A Popular Diet-Science Lab Has Been Publishing Really Shoddy Research

The Food and Brand Lab at Cornell University publishes a huge amount of research about how people perceive, consume, and think about food. The lab covers subjects ranging from seasonal trends in weight gain to how happy music influences employees, and its director, the marketing and consumer behavior expert Brian Wansink, regularly touts his lab’s research during his frequent media appearances, focusing particularly on the behavioral science underlying people’s consumption habits.

And of course, when there's shoddy research, there are often parallels with PACE:

At first glance, the Food and Brand Lab is an exemplar of a wildly successful, publicly facing research institution dedicated to improving the real world through applied behavioral-science findings. Or it felt that way, at least, before Wansink published a strange blog post last month, which led to the subsequent discovery of 150 errors in just four of his lab’s papers, strong signs of major problems in the lab’s other research, and a spate of questions about the quality of the work that goes on there. Wansink, meanwhile, has refused to share data that could help clear the whole thing up.

Perhaps some of the people mentioned in the article might be interested in PACE?

Jordan ... Anaya is a computational biologist and independent researcher who created PrePubMed, a search engine for preprints, or draft versions of research that hasn’t yet been peer-reviewed. Anaya has also created tools to help detect statistical anomalies in published research, and a friend of his asked him to apply one of those tools to the Wansink papers.

When he found some problems, he notified Nick Brown, a Ph.D. student at University Medical Center Groningen and “Self-appointed data police cadet,” as per his Twitter bio, whose data-sleuthing techniques power Anaya’s software. They teamed up with Tim van der Zee, a researcher at Leiden University in the Netherlands

Andrew Gelman, a Columbia University statistician known as one of the smartest and most widely read skeptics of sexy but shoddy research findings — not to mention one of the most acerbic.
 

Mohawk1995

Senior Member
Messages
287
I am suspect initially of any research and question that of people I even trust. That should be common practice. Secondly there has to be a way of connecting the dots with the research to what is being seen. For medical research, in my opinion, that means that there has to be clinical research to back up the laboratory findings and the findings must correlate with what is seen clinically. Lastly the recommendations of the research also have to work (I know that sounds like a given) and be practical and reproduceable.

Research data can be twisted and there is a lot of it out there that is not necessarily "shoddy" research but is not practical in any way. Meaning, "great research" but not useful. It should either be directly useful or lead to discoveries that are useful. Again I know that sounds simple minded, but you would be surprised at what "comes down the pike".

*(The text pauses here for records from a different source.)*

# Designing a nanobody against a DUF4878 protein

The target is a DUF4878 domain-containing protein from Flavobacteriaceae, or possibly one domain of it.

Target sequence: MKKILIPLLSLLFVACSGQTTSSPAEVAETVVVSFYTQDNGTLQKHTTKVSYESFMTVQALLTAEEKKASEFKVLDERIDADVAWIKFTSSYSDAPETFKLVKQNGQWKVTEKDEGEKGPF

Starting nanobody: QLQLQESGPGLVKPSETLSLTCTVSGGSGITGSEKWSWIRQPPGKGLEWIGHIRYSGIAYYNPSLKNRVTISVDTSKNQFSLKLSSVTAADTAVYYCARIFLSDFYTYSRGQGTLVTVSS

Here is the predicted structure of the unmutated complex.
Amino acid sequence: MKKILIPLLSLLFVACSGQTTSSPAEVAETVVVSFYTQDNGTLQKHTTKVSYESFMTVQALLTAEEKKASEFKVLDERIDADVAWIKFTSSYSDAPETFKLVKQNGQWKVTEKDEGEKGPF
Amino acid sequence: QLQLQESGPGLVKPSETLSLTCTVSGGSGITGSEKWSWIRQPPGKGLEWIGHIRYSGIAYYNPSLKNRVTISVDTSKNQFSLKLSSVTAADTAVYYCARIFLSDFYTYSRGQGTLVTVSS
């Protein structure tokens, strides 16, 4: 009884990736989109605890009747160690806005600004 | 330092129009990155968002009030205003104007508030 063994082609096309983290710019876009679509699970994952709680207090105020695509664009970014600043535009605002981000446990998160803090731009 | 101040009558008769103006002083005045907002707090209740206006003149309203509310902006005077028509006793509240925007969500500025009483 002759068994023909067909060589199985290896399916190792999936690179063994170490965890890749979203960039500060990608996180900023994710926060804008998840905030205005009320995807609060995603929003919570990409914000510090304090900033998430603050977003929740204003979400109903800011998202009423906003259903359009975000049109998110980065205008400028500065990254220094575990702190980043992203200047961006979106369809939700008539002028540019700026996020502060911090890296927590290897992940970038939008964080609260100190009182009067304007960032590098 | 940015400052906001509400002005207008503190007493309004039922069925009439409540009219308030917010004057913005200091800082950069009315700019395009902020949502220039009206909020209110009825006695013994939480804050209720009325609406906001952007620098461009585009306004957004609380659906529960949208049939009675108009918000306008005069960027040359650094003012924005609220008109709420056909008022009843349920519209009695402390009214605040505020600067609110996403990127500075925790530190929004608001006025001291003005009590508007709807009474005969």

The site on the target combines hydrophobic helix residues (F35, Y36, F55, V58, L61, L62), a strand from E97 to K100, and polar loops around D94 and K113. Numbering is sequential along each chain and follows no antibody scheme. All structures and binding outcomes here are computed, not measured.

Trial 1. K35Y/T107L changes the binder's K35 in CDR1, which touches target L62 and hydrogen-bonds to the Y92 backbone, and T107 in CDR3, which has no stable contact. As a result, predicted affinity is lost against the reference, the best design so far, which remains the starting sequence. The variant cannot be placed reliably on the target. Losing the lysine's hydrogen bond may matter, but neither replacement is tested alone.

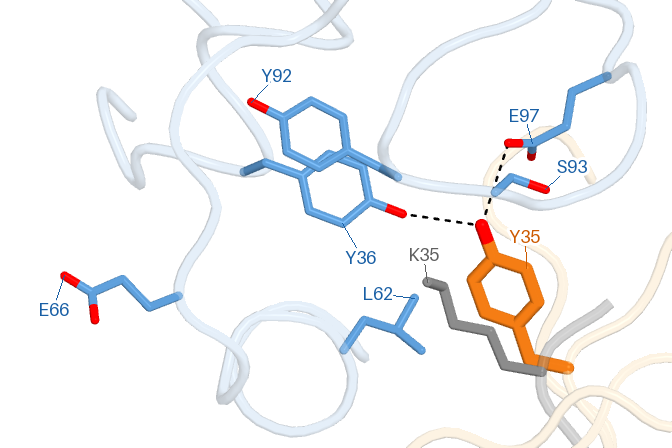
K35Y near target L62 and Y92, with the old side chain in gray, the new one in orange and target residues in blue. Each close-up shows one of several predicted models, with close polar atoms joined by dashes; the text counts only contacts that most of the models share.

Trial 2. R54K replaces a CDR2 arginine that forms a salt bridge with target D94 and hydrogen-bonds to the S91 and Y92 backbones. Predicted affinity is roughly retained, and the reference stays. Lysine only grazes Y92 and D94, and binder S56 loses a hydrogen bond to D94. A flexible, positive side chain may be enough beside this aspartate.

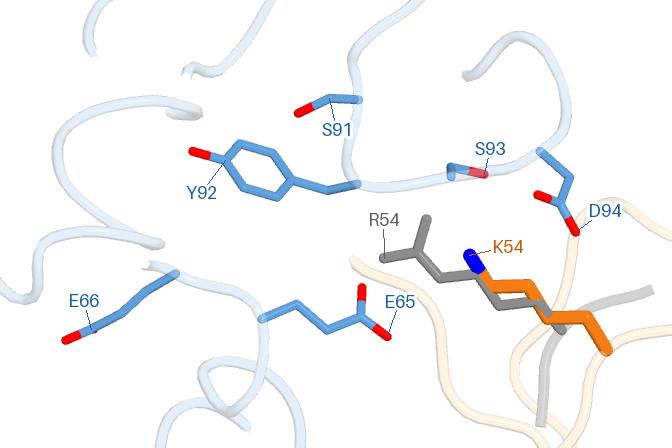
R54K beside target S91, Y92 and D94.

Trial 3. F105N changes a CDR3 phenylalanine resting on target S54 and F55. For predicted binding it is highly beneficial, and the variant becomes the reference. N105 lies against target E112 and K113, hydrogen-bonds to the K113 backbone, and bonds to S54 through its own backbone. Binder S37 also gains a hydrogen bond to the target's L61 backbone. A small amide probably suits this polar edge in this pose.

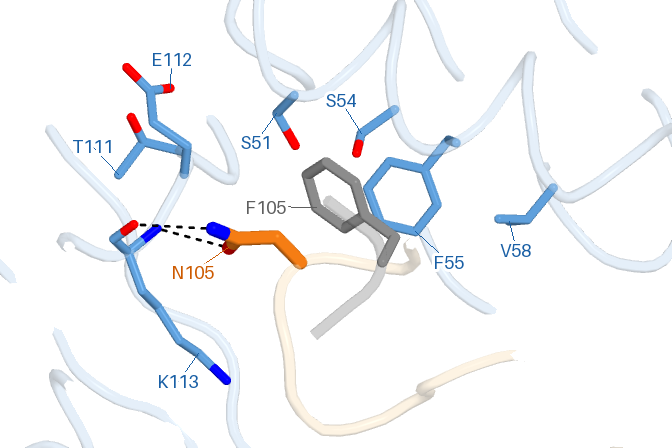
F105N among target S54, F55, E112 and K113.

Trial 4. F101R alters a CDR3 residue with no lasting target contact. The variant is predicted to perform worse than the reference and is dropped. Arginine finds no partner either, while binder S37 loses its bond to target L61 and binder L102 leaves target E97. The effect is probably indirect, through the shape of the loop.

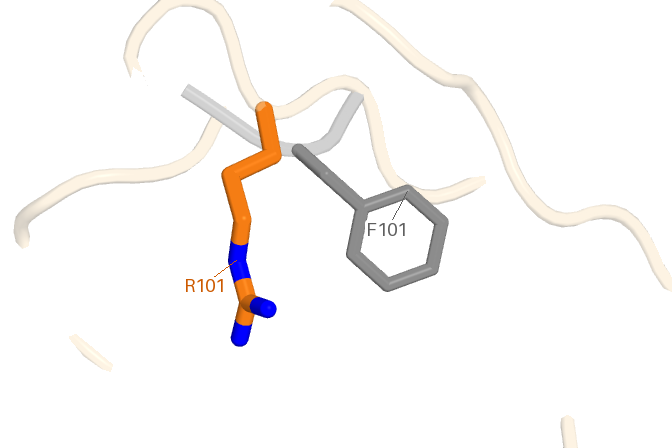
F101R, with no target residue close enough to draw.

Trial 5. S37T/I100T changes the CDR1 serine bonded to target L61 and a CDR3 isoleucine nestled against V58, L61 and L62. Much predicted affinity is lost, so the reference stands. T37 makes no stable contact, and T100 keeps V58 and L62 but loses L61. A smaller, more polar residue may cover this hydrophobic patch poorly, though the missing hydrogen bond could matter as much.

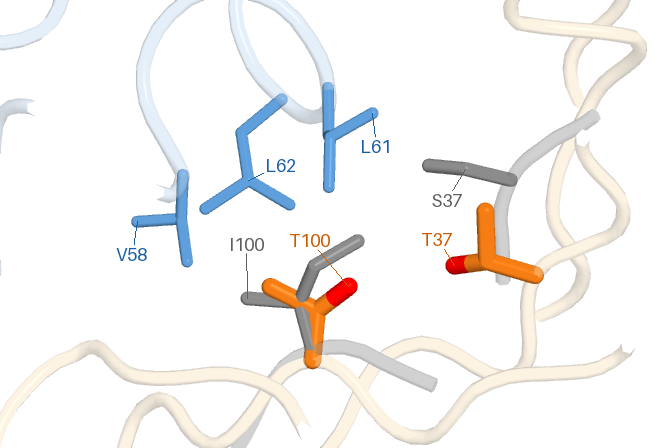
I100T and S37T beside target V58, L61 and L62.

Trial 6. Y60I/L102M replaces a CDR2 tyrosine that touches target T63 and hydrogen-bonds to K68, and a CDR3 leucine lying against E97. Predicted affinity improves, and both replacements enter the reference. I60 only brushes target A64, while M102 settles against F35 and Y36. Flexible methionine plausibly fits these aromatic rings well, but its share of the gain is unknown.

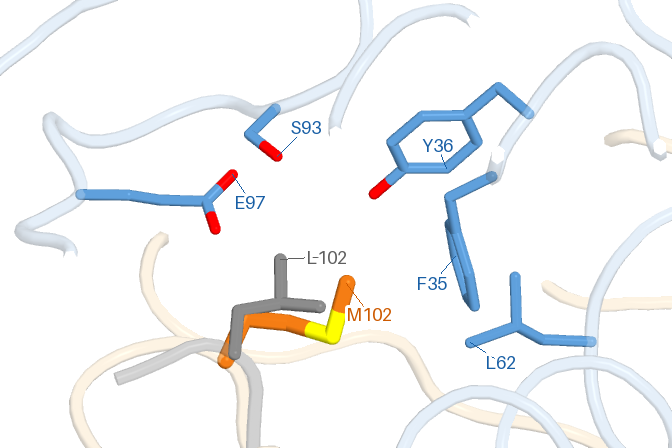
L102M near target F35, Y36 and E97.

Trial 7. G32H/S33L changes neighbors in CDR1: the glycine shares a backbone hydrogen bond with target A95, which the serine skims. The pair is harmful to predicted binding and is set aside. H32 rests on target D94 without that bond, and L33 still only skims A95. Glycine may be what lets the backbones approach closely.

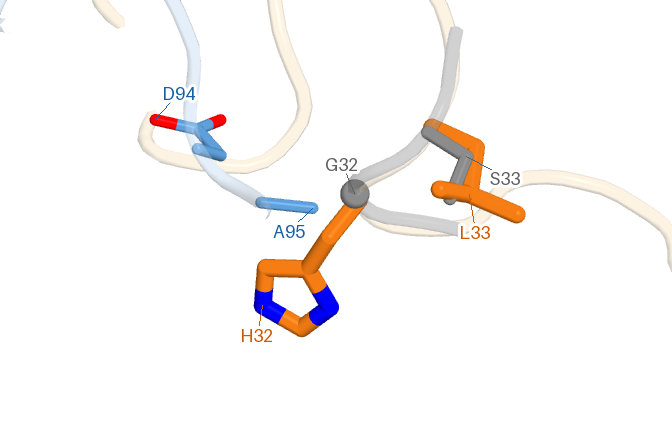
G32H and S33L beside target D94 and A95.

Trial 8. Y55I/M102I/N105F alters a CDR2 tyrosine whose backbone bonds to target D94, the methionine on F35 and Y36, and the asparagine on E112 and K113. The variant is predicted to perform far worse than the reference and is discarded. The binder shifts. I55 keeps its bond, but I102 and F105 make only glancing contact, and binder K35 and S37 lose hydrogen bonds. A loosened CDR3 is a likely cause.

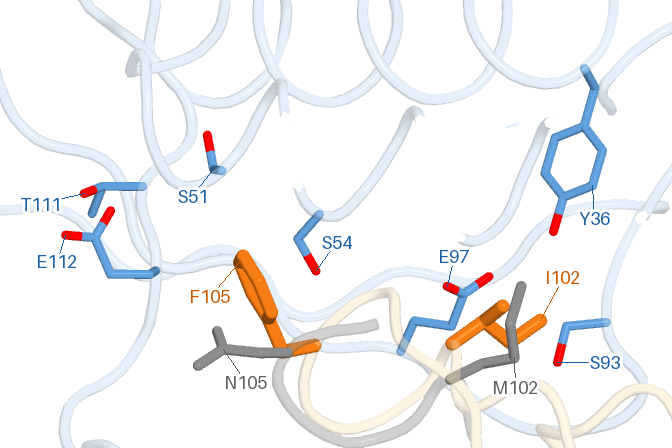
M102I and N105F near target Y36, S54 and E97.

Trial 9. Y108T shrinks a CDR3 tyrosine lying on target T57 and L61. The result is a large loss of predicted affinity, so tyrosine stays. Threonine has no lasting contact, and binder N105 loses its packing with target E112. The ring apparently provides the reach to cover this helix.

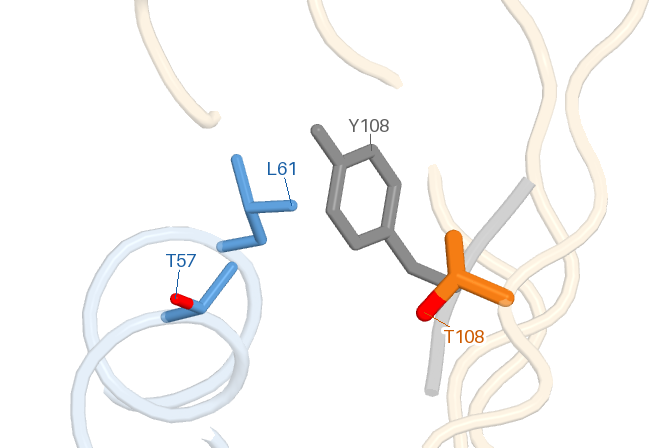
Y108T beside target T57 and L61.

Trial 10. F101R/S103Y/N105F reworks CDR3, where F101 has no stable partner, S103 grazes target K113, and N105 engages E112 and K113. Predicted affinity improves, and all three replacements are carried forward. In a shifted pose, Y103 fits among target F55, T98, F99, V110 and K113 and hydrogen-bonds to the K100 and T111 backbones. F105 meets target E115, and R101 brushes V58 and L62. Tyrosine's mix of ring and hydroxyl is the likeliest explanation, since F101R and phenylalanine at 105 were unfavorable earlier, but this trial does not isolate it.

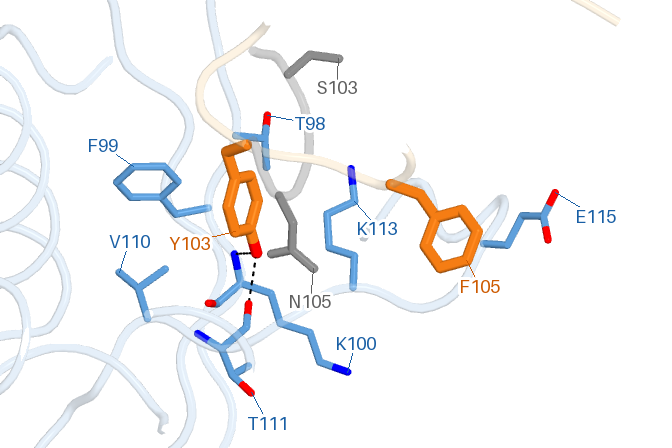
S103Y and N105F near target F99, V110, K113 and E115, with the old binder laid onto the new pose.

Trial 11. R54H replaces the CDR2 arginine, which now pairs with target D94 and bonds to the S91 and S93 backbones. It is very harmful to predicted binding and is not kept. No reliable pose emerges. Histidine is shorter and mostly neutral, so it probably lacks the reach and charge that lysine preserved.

It is a rare find indeed to locate a "teaching institution" (should be "learning institution") where there are not massive egos and politics at work. All of these filter into the research process and frequently lead to suspect results and arguments a plenty. I think Dr Lerner had it right by having his own practice affiliated with a teaching hospital. He was not trying to be all that. Just trying to help people in need. The academic environment that seems to be close to this is Stanford, but I am sure even there "people" stuff rears it ugly head.